An American poster depicting O'Connell as "The Champion of Liberty."
Opposition to the Eldon government also extended outside of political circles, into the economic and artistic spheres as well. In the former, economist David Ricardo was an outspoken critic of the Corn Law. His theories of comparative advantage made the case that tariffs were inherently inefficient, and merely reinforced the tendency of the rentier class to capture profits incommensurate to their productivity. Ricardo died in 1824, but his children Osman and David carried on his legacy, with both eventually standing for office as Whigs.
Even in literary circles, the High Tories found staunch opposition to their regime. Lord Byron, the one-time apologist for the Luddites, proved a thorn in their side from within the House of Lords, skewering the government with his characteristic laconic wit. His fellow poet Percy Shelley was equally acerbic, mocking Lord Eldon as an insincere hypocrite, dismissing his remarks about widows and orphans as “the tears of a crocodile.” [5]
Despite these voices of protest, the unraveling of the Triumvirate came from within. No one member of the trio could keep the government in working order without both of the other men’s skills. This fact mitigated infighting between the three, but it also meant that the removal of one would leave the entire structure unstable. The death of Spencer Perceval in 1827 weakened the government’s grip on its backbenches. Without Perceval to keep them in line, some MPs began to defect to the Canningites, concerned by the effects of the Corn Law on their constituencies. The Tories could no longer unite effectively behind the protectionist agenda.

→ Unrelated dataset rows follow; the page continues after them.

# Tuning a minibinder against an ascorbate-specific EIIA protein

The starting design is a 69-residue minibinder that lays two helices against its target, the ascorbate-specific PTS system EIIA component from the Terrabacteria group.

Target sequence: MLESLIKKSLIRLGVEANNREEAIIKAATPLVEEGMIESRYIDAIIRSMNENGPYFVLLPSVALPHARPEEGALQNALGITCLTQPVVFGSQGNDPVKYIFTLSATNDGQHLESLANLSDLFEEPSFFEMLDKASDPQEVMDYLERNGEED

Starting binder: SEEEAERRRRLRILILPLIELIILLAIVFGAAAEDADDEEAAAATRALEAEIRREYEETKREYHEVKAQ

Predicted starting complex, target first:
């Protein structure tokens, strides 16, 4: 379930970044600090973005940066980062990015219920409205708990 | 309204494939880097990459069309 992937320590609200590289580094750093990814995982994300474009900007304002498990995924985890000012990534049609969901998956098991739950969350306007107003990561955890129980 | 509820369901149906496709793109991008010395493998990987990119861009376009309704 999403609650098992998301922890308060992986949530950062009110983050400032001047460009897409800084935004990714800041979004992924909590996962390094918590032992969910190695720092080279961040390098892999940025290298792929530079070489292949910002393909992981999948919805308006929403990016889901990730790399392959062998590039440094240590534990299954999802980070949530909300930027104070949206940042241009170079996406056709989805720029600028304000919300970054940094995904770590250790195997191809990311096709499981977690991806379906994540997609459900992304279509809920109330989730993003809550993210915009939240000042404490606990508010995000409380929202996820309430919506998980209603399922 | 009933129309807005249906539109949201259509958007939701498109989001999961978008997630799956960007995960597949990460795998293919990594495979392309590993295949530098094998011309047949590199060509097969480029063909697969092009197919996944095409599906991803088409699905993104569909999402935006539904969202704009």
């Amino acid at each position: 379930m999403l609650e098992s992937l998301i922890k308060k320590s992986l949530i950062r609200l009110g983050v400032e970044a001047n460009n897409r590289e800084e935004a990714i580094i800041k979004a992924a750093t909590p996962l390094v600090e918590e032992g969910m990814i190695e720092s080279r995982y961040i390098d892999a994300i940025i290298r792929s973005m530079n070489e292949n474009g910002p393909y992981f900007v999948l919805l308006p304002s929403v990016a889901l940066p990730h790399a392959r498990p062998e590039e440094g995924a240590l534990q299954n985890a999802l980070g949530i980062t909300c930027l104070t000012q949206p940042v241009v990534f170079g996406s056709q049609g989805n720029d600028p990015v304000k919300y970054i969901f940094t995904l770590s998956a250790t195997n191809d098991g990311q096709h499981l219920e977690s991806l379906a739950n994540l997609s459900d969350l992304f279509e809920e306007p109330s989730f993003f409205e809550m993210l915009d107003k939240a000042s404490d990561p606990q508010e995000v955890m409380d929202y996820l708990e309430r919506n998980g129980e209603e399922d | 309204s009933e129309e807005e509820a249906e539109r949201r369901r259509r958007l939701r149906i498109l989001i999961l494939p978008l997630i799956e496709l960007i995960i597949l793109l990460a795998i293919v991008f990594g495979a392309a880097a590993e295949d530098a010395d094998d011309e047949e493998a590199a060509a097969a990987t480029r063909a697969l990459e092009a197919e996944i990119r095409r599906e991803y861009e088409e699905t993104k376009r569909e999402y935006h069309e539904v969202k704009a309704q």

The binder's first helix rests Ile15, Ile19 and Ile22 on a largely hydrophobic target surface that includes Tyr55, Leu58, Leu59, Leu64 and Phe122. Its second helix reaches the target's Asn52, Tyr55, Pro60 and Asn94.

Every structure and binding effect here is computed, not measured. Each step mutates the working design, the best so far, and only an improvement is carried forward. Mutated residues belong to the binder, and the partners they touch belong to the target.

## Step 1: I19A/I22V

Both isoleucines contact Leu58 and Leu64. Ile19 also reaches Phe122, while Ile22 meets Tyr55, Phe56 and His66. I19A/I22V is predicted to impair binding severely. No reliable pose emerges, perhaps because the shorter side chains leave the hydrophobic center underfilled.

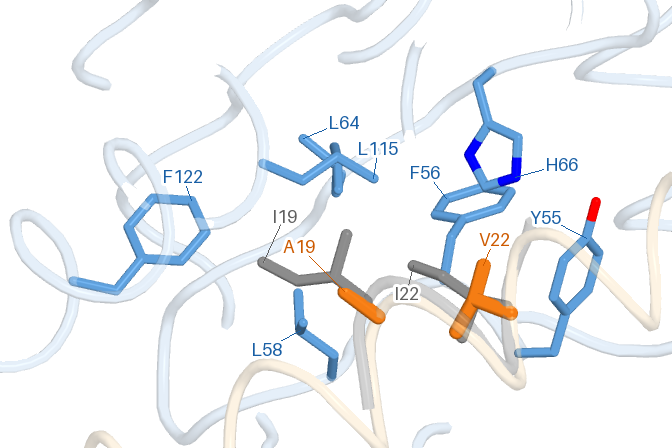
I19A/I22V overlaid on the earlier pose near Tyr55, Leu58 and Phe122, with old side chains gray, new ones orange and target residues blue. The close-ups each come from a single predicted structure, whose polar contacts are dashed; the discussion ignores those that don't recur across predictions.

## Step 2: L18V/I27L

These tensions weakened the Tories electorally. When the country went to the polls again in 1828, they found themselves assailed by both the Canningites and the Whigs, and their majority suffered as a result, dropping from over a hundred to under sixty seats. Eldon was still able to form a government afterward, but he was forced to rescind plans for additional farm tariffs to forestall a backbench revolt. To make matters worse, Daniel O’Connell had won a seat in the Commons, which he could not fill due to his refusal to take the Oath of Supremacy, further exacerbating unrest in Ireland. Despite the Triumvirate’s best efforts, change was coming to Britain. The coming decade would prove a decisive one for the political development of the United Kingdom.
[1] This is a paraphrase of an OTL quote from Eldon.
[2] This is also OTL. Kinneir examined potential invasion routes to India from the perspective of several potential enemies, attributing some as likely choices for ‘a Napoleon’ and others as better bets for Russia. He was pretty skeptical about most possible invasion strategies.
[3] Obliterationism is essentially TTL’s equivalent to totalitarianism. The idea is that these kinds of ideologies obliterate the individual and their identity.
[4] The Six Acts are OTL, but at least two of them lapsed within a few years. Sidmouth ITTL doesn’t want to let any of them go if he can help it.
[5] Shelley was also quite critical of Lord Eldon IOTL, and naturally has a lot more reason to be here.